The seating arrangement for the evening had made their ladyships heads ache for quite a while. They would have preferred the 5th Baron Cavenham and Miss Standon to sit side by side, but the strictly hierarchical seating plan of a formal dinner forbade that. So Robert, as head of the family, would sit next to the Viscountess Farnham, while Georgina, merely the daughter of a baronet, would have Mr Peniston St. Clare as her neighbour further down the table below.

This description proves that the author has done the appropriate research into Regency seating arrangements and enables the reader to draw an outline of the seating arrangement on hand. It also runs the risk of putting most readers to sleep before the dinner has started. I would never put such wording into my novel (at least not in the final version).

There are many persons attending a dinner party.
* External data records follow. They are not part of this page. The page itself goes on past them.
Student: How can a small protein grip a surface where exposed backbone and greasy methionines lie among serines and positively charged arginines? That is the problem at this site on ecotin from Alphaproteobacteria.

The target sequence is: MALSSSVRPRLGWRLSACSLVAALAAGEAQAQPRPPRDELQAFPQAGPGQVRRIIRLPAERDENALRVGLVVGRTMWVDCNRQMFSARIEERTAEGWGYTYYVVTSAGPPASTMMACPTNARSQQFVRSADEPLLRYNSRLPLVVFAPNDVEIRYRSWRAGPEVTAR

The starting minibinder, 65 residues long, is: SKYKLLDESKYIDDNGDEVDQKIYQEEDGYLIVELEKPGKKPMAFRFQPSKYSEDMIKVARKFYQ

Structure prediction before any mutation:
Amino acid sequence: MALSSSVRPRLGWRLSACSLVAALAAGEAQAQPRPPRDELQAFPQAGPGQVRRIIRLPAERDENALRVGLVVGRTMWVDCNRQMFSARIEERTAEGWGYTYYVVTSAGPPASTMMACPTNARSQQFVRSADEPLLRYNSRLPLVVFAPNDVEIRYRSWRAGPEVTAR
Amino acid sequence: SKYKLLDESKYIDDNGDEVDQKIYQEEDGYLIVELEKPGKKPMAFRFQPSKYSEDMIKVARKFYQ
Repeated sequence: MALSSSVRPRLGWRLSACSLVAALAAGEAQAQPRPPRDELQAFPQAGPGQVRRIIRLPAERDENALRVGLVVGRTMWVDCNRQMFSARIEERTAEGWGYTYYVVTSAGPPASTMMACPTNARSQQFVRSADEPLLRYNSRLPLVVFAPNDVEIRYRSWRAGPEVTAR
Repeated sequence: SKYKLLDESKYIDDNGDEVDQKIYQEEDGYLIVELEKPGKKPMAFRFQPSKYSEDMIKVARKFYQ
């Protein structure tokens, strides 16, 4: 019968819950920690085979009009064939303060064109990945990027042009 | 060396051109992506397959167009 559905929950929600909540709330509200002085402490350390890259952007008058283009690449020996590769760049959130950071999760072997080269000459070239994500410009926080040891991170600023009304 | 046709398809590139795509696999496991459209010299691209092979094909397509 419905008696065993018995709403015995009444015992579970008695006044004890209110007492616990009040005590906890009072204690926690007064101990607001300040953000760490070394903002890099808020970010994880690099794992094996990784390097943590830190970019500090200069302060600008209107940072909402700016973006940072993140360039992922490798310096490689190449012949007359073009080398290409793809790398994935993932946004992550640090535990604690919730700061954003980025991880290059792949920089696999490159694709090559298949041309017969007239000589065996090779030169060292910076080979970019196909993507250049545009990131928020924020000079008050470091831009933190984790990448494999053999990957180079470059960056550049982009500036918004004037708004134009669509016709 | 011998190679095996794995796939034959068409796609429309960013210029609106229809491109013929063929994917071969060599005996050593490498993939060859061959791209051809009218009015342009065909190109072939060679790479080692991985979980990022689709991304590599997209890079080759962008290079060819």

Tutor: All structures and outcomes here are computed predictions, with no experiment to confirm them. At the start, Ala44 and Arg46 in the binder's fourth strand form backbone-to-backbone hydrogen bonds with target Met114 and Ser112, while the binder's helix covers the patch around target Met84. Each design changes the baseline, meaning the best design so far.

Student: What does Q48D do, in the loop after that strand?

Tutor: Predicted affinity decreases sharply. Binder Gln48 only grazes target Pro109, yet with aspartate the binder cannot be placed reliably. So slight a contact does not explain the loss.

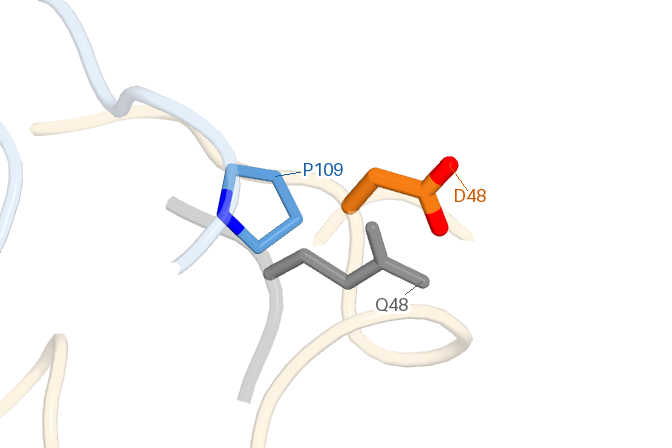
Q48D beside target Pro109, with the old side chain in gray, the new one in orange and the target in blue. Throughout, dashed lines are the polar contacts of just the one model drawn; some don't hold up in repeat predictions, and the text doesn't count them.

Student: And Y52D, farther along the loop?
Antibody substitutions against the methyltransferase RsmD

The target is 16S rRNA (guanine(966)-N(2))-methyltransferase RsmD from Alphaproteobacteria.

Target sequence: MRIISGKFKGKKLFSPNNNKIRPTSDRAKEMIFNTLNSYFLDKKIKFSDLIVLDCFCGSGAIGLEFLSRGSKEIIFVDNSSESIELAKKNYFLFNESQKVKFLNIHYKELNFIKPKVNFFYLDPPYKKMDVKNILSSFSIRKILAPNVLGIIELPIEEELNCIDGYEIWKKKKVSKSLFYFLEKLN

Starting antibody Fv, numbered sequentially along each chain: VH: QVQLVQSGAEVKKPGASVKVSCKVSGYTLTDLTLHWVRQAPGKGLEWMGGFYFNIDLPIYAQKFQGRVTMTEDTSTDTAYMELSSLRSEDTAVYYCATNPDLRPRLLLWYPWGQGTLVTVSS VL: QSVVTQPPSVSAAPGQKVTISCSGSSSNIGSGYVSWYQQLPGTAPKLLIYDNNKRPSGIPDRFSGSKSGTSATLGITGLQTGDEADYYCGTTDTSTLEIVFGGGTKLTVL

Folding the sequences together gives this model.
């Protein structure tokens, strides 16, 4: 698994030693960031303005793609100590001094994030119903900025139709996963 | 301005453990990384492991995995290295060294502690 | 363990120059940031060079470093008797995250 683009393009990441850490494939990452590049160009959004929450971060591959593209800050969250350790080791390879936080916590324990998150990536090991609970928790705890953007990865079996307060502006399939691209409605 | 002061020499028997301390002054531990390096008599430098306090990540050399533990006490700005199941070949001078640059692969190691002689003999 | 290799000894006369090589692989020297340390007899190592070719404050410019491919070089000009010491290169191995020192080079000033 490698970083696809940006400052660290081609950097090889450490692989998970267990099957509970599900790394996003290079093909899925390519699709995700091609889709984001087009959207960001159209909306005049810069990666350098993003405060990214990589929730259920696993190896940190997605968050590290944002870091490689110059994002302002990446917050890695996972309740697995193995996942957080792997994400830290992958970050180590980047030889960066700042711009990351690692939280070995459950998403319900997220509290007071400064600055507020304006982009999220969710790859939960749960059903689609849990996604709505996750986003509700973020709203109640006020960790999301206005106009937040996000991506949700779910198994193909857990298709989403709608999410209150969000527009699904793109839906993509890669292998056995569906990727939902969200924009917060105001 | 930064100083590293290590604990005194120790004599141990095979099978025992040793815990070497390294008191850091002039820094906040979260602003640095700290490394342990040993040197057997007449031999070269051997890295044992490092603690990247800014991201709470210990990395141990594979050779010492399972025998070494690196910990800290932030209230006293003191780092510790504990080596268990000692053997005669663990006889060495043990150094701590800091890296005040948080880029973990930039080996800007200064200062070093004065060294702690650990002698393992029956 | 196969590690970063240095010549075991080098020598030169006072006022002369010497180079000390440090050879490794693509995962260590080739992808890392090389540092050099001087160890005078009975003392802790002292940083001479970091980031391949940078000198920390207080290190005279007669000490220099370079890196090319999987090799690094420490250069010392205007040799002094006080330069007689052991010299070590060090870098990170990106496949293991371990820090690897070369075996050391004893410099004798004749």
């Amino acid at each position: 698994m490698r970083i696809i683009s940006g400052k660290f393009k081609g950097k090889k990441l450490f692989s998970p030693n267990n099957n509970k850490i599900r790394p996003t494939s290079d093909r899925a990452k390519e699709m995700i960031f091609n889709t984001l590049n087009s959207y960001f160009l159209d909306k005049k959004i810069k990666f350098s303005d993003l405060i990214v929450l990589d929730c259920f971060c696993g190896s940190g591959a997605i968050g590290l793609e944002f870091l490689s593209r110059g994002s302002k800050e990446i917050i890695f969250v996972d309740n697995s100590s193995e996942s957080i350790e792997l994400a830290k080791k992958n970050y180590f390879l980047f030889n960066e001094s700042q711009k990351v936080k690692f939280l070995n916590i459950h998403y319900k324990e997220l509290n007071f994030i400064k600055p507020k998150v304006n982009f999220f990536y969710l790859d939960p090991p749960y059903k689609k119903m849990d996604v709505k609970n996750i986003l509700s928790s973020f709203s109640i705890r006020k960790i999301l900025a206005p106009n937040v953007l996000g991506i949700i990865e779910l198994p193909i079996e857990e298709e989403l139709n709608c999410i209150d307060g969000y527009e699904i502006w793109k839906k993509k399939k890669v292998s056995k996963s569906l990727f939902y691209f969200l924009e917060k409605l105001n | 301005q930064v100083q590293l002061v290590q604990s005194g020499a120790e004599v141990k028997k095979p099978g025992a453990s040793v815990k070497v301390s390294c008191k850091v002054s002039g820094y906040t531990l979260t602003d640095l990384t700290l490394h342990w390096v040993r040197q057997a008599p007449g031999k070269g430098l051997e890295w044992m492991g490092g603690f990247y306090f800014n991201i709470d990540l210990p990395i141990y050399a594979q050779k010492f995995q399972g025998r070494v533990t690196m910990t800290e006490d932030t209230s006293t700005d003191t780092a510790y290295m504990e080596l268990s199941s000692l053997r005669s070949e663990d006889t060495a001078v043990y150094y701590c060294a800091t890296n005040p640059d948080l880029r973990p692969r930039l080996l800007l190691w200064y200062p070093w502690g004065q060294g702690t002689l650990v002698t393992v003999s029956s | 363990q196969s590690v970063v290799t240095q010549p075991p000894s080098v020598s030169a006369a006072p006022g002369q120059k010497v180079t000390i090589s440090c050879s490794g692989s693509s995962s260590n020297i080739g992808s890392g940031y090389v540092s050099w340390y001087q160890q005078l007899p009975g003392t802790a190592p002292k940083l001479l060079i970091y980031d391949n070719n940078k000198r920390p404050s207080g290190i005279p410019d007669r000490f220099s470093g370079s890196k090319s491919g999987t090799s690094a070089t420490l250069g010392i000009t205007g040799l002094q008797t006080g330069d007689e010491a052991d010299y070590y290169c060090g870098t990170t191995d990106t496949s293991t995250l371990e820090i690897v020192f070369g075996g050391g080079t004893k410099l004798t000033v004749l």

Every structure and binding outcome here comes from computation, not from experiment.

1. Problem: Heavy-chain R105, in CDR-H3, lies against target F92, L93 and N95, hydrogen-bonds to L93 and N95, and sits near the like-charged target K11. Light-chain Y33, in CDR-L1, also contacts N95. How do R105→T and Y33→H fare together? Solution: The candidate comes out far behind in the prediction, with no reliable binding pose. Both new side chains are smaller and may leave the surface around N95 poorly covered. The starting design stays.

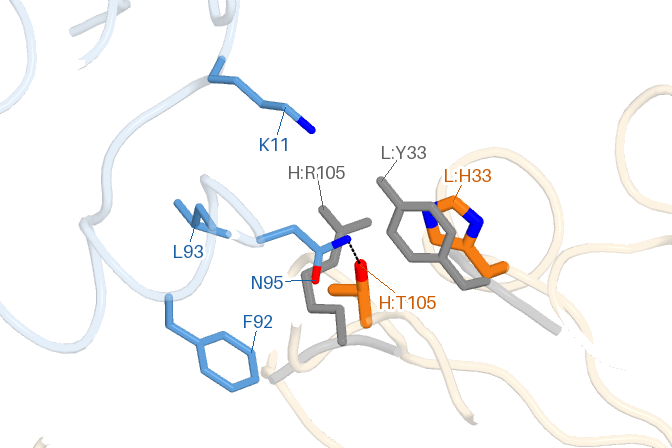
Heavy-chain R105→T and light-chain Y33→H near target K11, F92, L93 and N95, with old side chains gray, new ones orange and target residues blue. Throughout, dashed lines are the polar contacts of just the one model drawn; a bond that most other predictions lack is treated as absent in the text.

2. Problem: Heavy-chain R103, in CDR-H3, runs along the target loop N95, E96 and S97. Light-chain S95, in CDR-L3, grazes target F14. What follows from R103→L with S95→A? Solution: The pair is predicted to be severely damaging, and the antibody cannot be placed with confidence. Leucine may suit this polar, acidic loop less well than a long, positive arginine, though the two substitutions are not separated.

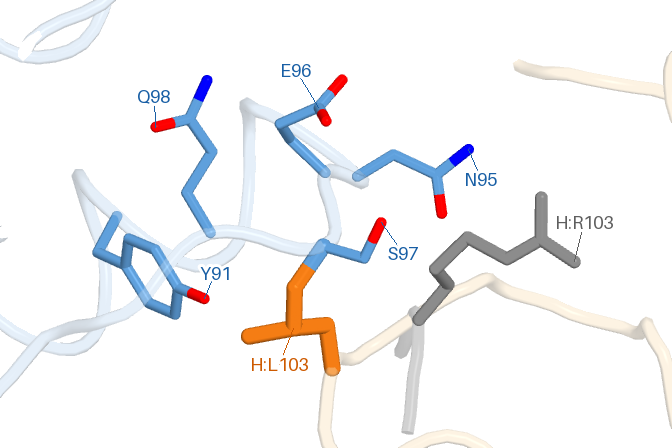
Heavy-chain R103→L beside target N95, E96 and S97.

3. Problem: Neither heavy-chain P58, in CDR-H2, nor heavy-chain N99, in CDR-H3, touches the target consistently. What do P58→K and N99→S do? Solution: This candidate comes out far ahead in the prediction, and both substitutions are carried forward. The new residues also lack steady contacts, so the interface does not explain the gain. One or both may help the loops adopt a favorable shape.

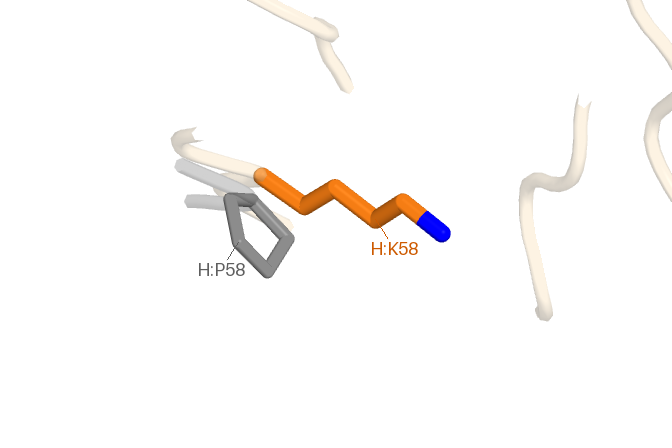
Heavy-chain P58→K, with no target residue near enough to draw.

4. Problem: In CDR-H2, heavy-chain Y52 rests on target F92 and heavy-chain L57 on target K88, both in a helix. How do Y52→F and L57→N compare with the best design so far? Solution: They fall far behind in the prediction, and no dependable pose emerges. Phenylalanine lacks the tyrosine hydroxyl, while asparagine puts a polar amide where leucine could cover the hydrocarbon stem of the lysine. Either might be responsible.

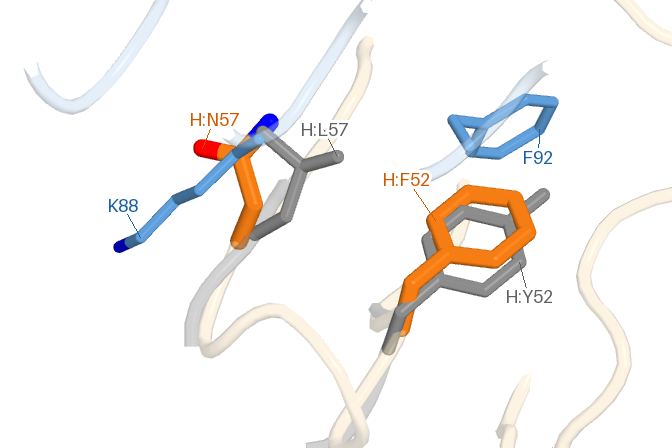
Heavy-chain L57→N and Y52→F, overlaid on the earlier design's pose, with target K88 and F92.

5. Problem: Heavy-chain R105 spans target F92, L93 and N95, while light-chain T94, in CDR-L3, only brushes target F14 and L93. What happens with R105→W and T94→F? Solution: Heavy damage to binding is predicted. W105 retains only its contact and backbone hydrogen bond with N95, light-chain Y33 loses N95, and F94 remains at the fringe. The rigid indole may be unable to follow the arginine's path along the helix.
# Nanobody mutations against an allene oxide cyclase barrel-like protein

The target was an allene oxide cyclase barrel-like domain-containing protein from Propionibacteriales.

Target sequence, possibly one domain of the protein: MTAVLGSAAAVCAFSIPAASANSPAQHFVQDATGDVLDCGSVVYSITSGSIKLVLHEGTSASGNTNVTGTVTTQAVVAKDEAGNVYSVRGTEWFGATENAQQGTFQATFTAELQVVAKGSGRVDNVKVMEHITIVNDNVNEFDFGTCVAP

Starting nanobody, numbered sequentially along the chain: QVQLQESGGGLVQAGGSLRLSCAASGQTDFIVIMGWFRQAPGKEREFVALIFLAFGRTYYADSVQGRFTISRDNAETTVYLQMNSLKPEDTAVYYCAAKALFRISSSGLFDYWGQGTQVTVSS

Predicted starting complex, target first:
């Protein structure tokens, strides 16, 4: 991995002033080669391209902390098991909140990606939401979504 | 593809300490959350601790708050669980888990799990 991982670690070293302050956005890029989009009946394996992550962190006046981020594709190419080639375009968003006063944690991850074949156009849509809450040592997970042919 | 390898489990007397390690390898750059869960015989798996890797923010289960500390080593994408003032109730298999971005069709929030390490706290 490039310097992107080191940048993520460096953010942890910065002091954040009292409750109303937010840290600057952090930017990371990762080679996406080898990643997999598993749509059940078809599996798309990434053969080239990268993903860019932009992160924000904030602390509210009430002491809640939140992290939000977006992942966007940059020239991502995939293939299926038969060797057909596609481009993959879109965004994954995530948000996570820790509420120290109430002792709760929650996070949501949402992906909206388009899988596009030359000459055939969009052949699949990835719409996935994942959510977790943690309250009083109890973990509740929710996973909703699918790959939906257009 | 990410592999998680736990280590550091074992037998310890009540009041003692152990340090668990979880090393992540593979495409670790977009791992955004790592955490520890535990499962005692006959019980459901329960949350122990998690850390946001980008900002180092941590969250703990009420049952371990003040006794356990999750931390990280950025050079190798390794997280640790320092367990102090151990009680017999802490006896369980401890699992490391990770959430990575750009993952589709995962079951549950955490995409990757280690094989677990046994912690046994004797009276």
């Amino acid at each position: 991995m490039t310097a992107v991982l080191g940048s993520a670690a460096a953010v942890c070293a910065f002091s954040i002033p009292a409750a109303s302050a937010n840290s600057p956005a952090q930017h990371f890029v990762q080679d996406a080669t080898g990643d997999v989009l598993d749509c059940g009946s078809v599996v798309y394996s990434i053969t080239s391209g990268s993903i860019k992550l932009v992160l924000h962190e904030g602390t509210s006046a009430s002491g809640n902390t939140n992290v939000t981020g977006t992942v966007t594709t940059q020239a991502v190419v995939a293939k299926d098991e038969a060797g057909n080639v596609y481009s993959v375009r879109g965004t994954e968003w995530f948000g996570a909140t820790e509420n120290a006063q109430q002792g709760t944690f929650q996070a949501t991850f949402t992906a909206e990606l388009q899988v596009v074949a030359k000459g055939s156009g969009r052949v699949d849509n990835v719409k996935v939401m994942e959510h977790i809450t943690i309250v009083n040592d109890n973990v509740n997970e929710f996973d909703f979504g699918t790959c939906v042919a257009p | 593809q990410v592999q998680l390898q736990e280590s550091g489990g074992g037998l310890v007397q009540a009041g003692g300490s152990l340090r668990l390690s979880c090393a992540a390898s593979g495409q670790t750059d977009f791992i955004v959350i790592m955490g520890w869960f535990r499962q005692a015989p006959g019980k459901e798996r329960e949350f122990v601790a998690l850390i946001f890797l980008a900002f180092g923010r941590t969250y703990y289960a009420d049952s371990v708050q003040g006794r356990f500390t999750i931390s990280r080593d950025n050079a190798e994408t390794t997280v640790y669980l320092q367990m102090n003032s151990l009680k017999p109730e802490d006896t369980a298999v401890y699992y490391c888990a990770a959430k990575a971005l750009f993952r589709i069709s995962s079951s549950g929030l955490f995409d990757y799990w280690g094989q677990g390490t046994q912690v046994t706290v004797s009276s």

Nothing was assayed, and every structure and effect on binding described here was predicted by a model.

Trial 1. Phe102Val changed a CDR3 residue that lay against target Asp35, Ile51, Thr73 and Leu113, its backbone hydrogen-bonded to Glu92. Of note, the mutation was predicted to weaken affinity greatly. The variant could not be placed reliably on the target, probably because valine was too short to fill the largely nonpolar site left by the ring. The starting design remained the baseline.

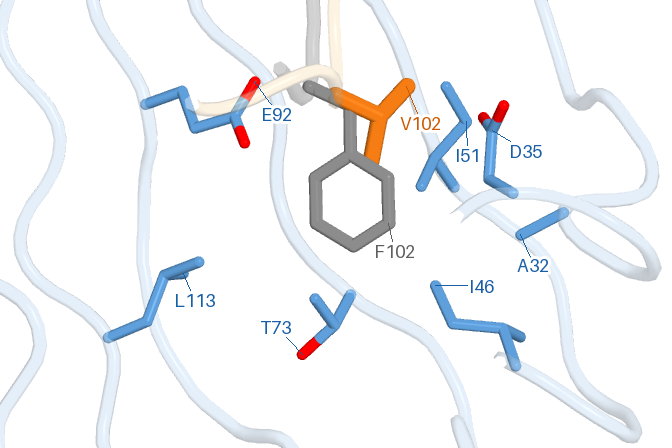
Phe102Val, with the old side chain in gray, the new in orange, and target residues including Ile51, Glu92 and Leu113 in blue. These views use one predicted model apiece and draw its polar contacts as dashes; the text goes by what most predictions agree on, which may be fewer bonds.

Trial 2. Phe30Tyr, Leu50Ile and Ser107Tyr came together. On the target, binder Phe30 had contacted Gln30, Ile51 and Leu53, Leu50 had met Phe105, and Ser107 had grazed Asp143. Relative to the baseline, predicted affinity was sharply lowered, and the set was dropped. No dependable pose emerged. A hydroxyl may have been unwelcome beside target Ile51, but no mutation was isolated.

Let them speak for themselves, I say!

Speaking about what they are speaking about: what they speak about before the dinner may be as interesting and insightful as what they say later. But I am the authoress, and I need not restrict myself to either. In my new draft I took the liberty of overhearing a chat of a young gentleman and his father:

‘By Jupiter, the lady looks lovely! Did they not use to say she was dowdy?’

‘An elegant dress and a fashionable hairstyle make any woman look beautiful. It comes at a price, of course, but this time her father seems not to have spared any expense. Well, the whole matter is a lucrative business for him, after all.’

‘So that’s why the old man is beaming like the chandelier.’

‘You are vulgar ! That comes from your keeping company with these London dandies.’

Despite the addition of this and other conversations by envious family members, the word count of chapter 4 is reduced by about 7 per cent. That means a lot of text has been deleted (a painful exercise for any author), but at the same time space was created for more dialogue, which adds speed to the storyline and moves things forward.

When moving things forward, an author has to keep in mind the things he changed in the past (meaning: in the previous chapters). When working through chapters 1 to 3, I made several new decisions about the hero’s and heroine’s development and attitude. Any changes of mind and manner in the following chapters must not contradict earlier events.

Here is an example: Imagine you have Siegfried come home after slaying the dragon in your fourth chapter and ride to Amsterdam with the intention of buying an engagement ring for Kriemhild (better shopping facilities there than in Xanten). If this is the case, it does not make sense if Siegfried tells Hagen in chapter 6 that he is determined to get his fear of wild beasts under control and would like him to suggest a suitable self-help group.

I am sure you get my point. For my chapter 4, this meant several, but luckily minor changes to what people say and how they behave. One of the challenges of redrafting is to find what people would not say or not do, because it is implausible that the character acts in that way. You can review this in an effective (and time-consuming) manner by reading your draft repeatedly while focusing on the characters one by one. This way you can check the consistency of each character’s development individually.

So much about my struggles with chapter 4. Chapter 5 is waiting. In order to avoid any confusion I would like to add that there is no dragon in my novel. Napoleon is a topic of conversation, though. And my villain is a lot more entertaining that Hagen ever was.

2 thoughts on “Dialogue or: Let Them Speak for Themselves (News about Chapter 4)

  1. Feeling for you…
    the edits! the rewrites! the waking up in cold sweats at 3am and realising you have to do a chapter rewrite just as you were about to submit it!
    [better however than waking at 3am after it’s been published of course].

    • Thanks for dropping by, Sarah.

      Fortunately, I am blessed with excellent sleep :- ). Nevertheless making every effort to get a chapter or a scene right can’t be taken too seriously. All to make the novel shine and keep the reader happy!

      As a writer of historic novels what is your recipe for a perfect chapter?